Linsanity’s Economic Power

Knicks point guard Jeremy Lin’s star keeps glowing outside basketball court

March 20, 2012

The Linsanity  –  the excitement over the unheralded Lin – started in February 2012 when Lin unexpectedly led a winning streak by New York Knicks while being promoted to the starting lineup. The Linsanity influence resonates beyond basketball court. It penetrates stock market, sales, and marketing. 

Linsanity: New York Knick's Jeremy Lin
Jeremy Lin is a Harvard-educated, undrafted point guard for the New York Knicks who seemingly emerged from nowhere to become an international phenomenon. He became a fan favorite in early 2012 after scoring at least 20 points in five straight games, all of them Knicks victories. He is also the first N.B.A. player to have at least 20 points and 7 assists in each of his first four starts. New York Knicks had a 7–0 record after Lin started receiving major playing time, 6–0 with him starting.

Since Linsanity breakout game through Friday, Madison Square Garden Co., parent of the Knicks, had seen its shares advance 13% since early February, compared with a 4.4% increase of the S&P over the same period.

Since Feb. 4 breakout game, sales at online Knicks-linked stores — which carry about 50 Lin-related items — have surged forty fold, while sales at the arena are up 70%, according to management, with Lin-related gear accounting for about half of online sales and about a third of in-arena sales.

Lin’s jersey has been the league’s top seller for well over a month, catapulting sales of Knicks team gear to the top spot. The Knicks held a 39% peak market share of the $3 billion National Basketball Association (NBA) merchandise market in the week ended Feb. 25, when Lin merchandise reached stores nationwide. Though demand has slowed since then, the Knicks are still No. 1, at about 26.5% of the market.

Riding Linsanity wave, on Monday, March 19, car company Volvo signed Lin to a global brand endorsement contract, with a focus on China, the U.S. and Chinese-language markets in Asia.

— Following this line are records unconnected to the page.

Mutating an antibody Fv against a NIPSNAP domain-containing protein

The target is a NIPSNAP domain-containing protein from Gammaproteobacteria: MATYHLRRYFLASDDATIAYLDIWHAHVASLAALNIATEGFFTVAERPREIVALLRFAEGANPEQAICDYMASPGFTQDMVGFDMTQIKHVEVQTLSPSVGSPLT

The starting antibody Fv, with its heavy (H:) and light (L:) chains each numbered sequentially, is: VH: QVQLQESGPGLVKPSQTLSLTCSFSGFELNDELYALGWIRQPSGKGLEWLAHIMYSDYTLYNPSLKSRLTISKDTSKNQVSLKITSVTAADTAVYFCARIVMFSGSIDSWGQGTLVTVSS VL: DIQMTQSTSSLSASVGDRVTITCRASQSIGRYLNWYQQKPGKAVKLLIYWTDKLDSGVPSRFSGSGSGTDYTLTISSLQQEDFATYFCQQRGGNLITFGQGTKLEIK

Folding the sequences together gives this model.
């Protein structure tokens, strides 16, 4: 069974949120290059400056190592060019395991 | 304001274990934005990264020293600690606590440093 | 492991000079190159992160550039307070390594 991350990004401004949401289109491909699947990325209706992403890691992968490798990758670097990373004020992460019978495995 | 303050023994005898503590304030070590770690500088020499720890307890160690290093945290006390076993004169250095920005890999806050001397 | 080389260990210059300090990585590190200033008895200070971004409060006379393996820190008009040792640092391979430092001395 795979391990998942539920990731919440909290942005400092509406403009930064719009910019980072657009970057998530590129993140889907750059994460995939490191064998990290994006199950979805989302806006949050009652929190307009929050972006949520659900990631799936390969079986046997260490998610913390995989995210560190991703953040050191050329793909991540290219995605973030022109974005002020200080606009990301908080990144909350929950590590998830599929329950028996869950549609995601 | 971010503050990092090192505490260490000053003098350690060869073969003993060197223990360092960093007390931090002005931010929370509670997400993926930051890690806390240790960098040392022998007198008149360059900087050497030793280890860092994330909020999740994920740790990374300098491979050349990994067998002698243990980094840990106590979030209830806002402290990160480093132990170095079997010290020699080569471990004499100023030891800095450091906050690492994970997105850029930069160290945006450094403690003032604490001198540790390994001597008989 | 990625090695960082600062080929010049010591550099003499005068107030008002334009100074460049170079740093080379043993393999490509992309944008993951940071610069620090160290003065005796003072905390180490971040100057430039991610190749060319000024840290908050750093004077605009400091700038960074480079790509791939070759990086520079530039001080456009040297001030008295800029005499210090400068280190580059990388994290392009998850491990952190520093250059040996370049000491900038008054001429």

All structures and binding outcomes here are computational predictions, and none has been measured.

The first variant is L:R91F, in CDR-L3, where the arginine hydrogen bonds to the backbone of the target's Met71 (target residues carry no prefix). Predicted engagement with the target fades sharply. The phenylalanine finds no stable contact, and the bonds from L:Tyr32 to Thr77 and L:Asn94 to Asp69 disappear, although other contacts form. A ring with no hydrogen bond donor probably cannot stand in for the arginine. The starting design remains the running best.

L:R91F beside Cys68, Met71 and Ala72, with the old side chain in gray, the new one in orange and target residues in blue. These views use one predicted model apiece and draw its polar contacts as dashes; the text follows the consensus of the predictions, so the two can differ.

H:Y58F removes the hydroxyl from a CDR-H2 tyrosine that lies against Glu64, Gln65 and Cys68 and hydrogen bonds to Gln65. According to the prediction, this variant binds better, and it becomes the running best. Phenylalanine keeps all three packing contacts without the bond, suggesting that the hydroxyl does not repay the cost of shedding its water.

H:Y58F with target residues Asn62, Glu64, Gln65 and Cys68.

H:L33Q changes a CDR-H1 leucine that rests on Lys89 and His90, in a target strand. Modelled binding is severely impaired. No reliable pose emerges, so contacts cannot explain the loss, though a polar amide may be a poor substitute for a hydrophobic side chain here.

On Wednesday, March 14, the Knicks signed a marketing partnership deal with Taiwan-based PC maker Acer, the second Taiwanese company to partner with the Knicks in the past month. As part of the contract, Acer will place advertisements near the Knicks’ bench.

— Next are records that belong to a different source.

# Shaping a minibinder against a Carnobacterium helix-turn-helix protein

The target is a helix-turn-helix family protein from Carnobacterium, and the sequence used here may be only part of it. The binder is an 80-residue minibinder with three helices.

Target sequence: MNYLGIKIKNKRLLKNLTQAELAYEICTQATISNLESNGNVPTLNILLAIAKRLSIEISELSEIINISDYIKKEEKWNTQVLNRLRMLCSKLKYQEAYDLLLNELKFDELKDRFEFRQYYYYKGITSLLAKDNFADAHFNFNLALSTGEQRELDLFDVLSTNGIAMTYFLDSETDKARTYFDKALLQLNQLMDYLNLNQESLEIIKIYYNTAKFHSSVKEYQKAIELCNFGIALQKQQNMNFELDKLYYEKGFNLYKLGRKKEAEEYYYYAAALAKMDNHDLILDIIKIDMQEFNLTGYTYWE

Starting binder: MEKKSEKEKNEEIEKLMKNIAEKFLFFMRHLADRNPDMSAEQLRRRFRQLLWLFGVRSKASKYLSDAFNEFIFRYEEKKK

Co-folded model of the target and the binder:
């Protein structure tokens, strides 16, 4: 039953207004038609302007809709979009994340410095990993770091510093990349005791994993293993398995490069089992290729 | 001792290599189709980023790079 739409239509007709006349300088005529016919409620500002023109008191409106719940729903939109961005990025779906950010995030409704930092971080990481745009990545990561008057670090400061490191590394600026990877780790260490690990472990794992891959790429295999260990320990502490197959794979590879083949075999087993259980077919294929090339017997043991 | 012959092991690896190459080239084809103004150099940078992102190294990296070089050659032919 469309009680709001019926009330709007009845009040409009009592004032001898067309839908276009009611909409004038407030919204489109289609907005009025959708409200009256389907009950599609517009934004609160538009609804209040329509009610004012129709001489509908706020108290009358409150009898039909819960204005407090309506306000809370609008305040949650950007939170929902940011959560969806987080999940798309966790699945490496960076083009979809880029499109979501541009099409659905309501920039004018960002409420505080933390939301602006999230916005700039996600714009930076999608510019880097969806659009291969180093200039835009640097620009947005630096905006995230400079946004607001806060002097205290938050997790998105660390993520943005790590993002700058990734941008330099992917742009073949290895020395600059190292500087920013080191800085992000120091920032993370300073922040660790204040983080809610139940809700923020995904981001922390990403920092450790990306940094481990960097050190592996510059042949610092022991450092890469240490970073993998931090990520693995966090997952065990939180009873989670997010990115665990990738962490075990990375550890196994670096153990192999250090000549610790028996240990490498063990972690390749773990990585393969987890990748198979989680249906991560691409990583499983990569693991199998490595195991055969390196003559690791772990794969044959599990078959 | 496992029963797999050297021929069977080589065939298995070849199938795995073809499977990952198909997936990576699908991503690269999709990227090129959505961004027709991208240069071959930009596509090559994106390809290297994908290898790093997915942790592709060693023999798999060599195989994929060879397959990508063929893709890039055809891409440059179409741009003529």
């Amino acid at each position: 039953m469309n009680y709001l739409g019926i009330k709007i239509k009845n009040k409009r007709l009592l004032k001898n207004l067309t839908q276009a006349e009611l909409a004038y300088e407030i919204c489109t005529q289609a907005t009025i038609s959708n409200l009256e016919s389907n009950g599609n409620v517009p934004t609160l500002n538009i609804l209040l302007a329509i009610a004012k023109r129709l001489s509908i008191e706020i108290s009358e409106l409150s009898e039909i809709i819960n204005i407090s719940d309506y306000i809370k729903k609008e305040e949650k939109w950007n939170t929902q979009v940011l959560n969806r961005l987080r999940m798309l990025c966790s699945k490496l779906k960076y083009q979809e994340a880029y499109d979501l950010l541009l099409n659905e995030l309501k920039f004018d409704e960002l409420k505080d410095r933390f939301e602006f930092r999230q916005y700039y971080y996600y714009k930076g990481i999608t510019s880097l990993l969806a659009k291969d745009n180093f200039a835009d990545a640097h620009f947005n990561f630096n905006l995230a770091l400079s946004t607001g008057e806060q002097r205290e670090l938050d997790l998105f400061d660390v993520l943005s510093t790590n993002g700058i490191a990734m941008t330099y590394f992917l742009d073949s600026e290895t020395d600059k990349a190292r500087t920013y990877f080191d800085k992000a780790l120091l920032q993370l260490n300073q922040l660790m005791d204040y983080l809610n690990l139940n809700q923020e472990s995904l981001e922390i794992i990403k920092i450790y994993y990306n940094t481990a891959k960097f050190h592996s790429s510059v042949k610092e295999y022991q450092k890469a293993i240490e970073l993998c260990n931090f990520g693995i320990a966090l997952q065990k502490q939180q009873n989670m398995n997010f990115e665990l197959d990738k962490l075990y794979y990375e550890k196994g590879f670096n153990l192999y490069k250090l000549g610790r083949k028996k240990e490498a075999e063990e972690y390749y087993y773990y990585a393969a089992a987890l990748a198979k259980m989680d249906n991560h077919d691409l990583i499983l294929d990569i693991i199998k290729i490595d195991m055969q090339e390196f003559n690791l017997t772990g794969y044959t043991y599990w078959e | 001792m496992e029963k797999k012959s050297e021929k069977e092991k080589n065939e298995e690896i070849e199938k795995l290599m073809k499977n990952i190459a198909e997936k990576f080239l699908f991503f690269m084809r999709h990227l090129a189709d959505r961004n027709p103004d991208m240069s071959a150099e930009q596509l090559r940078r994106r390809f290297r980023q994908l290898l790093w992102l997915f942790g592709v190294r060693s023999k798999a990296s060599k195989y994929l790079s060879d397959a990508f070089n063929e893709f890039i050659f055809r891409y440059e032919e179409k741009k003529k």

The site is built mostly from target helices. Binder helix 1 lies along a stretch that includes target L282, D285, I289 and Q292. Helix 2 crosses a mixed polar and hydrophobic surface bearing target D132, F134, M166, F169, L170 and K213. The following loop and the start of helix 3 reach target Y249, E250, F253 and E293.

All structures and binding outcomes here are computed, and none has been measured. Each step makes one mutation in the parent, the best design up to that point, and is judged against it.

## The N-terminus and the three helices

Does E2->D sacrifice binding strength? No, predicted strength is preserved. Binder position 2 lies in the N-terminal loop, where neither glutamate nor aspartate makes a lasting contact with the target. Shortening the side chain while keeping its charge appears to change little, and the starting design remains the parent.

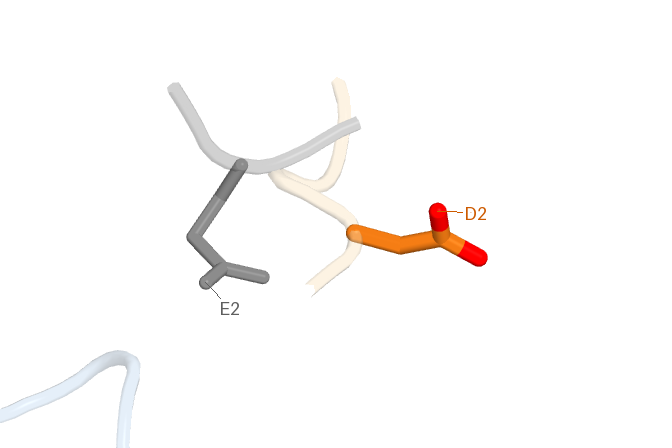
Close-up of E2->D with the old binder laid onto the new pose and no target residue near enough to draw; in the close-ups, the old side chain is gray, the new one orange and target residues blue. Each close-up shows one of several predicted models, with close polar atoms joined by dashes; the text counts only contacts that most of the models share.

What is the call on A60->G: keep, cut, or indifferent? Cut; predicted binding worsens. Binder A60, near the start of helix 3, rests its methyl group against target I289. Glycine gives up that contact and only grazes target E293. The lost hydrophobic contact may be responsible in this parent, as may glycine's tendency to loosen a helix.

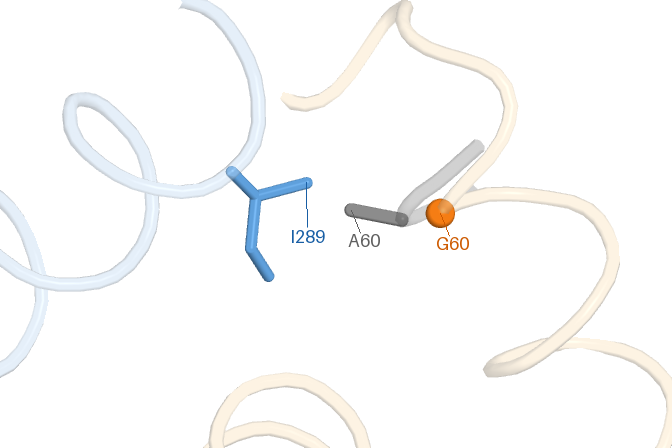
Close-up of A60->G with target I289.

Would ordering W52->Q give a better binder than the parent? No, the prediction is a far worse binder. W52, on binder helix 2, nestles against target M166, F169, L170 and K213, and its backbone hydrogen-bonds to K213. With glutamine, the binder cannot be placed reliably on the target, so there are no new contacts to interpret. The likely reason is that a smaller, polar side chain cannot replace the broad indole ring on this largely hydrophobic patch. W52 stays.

In late February, the New York Knicks and Taiwan-based tire company Maxxis International agreed on a marketing sponsorship, the Knicks’ first to capitalize the global success of point-guard Jeremy Lin. The partnership, which will run through the rest of this National Basketball Association season, allows Maxxis to advertise through courtside signs and advertisements on the scoreboard.

Nike's short-term investment in Jeremy Lin is ready to pay some long-term dividends. Like a futures bet on a Wall Street stock, the athletic giant had the foresight to sign Lin to a minor deal when he entered the NBA in 2010. Nike extended its endorsement pact with Lin in late February to stop him from being stolen by rival athletic sponsors. Nike then launched “Linsanity” T-shirts for sale at its own stores and at Foot Locker Inc. locations. Nike hopes to double its sales in China to $4 billion annually by 2015.

At the time this article is published, New York Knicks just made it four straight easy victories by beating the Toronto Raptors 106-87 on Tuesday night with Lin scored 18 points, behind Amare Stoudemire with 22 points.